Figure 2. Disruption of RAS interaction with PI3-Kinase disturbs cell polarity and invasion.

(a) Wounded Pik3ca^WT and Pik3ca^RBD MEFs monolayers were allowed to migrate for 18 h in the presence or absence EGF (20 ng ml⁻¹) or FBS (10%). Migration was analysed by time-lapse video microscopy. For each condition 90 cells were tracked and persistence in the directionality of migration was analysed using Mathematica software. Analysis of variance (ANOVA) statistical analysis was performed with starved cells used as reference for each condition (NS, not significant; **P<0.05; ***P<0.005). (b) Invasion of Pik3ca^WT and Pik3ca^RBD cells in a collagen I matrix in the presence or absence of EGF (0.5 μg ml⁻¹). Stacks are acquired from the bottom of the well over 150 μm upward.
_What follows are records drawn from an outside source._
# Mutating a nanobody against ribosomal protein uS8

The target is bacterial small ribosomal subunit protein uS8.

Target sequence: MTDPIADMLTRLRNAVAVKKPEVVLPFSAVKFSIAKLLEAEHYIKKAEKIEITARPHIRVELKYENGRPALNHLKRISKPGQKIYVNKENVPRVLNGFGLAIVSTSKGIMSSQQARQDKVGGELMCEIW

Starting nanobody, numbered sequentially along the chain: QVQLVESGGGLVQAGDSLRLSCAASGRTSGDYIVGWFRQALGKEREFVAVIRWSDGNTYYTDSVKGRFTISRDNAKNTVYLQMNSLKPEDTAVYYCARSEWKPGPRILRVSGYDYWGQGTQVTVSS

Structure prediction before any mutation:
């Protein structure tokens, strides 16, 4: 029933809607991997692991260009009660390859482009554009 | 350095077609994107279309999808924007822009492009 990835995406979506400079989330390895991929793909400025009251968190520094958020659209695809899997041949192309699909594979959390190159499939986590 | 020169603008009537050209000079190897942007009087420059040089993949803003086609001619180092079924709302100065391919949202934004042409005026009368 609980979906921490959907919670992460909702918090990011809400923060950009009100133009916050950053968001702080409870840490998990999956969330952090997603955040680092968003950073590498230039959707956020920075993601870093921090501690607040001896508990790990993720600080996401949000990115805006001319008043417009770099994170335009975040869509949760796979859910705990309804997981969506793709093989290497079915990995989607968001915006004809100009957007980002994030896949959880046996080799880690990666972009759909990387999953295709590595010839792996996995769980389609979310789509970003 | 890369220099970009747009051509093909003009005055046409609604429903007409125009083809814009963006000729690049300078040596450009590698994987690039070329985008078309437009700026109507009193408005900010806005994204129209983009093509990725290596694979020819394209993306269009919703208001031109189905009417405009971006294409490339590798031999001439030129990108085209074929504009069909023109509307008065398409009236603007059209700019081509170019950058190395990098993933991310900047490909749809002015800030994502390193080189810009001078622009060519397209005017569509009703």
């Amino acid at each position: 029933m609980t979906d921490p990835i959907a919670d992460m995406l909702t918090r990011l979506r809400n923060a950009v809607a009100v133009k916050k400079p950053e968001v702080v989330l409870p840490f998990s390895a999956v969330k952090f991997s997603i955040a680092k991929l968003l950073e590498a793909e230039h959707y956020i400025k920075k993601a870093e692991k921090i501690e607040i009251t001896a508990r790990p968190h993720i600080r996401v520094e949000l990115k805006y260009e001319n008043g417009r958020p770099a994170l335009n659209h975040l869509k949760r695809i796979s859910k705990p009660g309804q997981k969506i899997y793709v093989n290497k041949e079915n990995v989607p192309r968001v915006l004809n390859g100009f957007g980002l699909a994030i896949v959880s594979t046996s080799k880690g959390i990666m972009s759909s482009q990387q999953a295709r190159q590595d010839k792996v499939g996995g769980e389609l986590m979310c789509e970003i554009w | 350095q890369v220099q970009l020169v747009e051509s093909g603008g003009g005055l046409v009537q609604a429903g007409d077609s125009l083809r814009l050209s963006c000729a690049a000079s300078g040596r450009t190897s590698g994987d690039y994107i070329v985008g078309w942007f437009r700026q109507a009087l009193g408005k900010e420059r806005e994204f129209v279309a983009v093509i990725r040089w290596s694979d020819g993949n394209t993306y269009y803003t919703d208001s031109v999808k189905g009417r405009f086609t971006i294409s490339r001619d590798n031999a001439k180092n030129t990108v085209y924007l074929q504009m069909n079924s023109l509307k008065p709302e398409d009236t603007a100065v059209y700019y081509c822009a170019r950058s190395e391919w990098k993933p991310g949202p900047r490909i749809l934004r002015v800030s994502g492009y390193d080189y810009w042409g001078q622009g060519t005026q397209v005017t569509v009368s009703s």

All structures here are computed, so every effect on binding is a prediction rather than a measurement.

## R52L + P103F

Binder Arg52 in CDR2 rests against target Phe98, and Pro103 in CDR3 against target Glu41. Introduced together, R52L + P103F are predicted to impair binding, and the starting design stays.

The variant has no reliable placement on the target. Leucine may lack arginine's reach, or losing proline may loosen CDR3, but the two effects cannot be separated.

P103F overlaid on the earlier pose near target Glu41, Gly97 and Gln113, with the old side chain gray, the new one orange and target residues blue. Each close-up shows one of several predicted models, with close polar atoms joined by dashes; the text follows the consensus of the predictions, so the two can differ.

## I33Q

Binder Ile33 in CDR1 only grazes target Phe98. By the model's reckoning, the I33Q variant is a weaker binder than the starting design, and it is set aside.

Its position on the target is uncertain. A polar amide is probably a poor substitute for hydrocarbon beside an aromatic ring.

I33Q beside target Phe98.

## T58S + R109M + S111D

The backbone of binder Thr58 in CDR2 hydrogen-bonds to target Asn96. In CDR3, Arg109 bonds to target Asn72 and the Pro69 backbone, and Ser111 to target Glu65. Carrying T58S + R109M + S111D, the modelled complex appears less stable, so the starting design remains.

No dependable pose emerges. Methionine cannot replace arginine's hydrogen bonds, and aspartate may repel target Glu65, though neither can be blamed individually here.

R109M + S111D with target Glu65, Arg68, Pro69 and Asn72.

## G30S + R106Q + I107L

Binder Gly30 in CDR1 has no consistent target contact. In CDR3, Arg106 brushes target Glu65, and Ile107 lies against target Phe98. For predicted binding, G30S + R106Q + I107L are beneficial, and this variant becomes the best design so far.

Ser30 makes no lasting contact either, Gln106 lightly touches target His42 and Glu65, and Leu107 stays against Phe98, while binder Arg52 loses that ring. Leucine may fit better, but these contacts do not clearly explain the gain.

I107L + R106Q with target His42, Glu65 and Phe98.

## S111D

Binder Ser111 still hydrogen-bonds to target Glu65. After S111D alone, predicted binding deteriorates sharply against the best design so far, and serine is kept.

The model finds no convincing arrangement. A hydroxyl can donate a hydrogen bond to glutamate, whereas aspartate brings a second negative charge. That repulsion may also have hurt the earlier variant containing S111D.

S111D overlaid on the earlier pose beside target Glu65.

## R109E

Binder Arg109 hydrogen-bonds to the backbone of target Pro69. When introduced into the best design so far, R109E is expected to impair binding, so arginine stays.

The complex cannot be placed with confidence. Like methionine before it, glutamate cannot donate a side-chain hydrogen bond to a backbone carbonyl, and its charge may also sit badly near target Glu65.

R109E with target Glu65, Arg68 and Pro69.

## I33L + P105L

Invasion through the collagen layer was monitored in a confocal microscope and analysed using Mathematica software. ANOVA statistical analysis was performed (**P<0.05; ***P<0.005). (c) Invasion of Pik3ca^WT, Pik3ca^RBD and Pik3ca^RBD WT p110α MEFs in transwells containing a layer of matrigel (growth factor reduced matrigel). Invasion was measured in either 0.2% FBS (starved), EGF (50 ng ml⁻¹) or FBS (10%). Invasive cells (on the lower part of the transwell, attached to the membrane) were stained with crystal violet and then lysed using acetic acid. Assays were carried out in triplicate, with error bars indicating s.d. The results of two different experiments are shown. Error bars indicate s.d. (Significance using Student's t-test. NS, not significant; **P<0.05; ***P<0.005).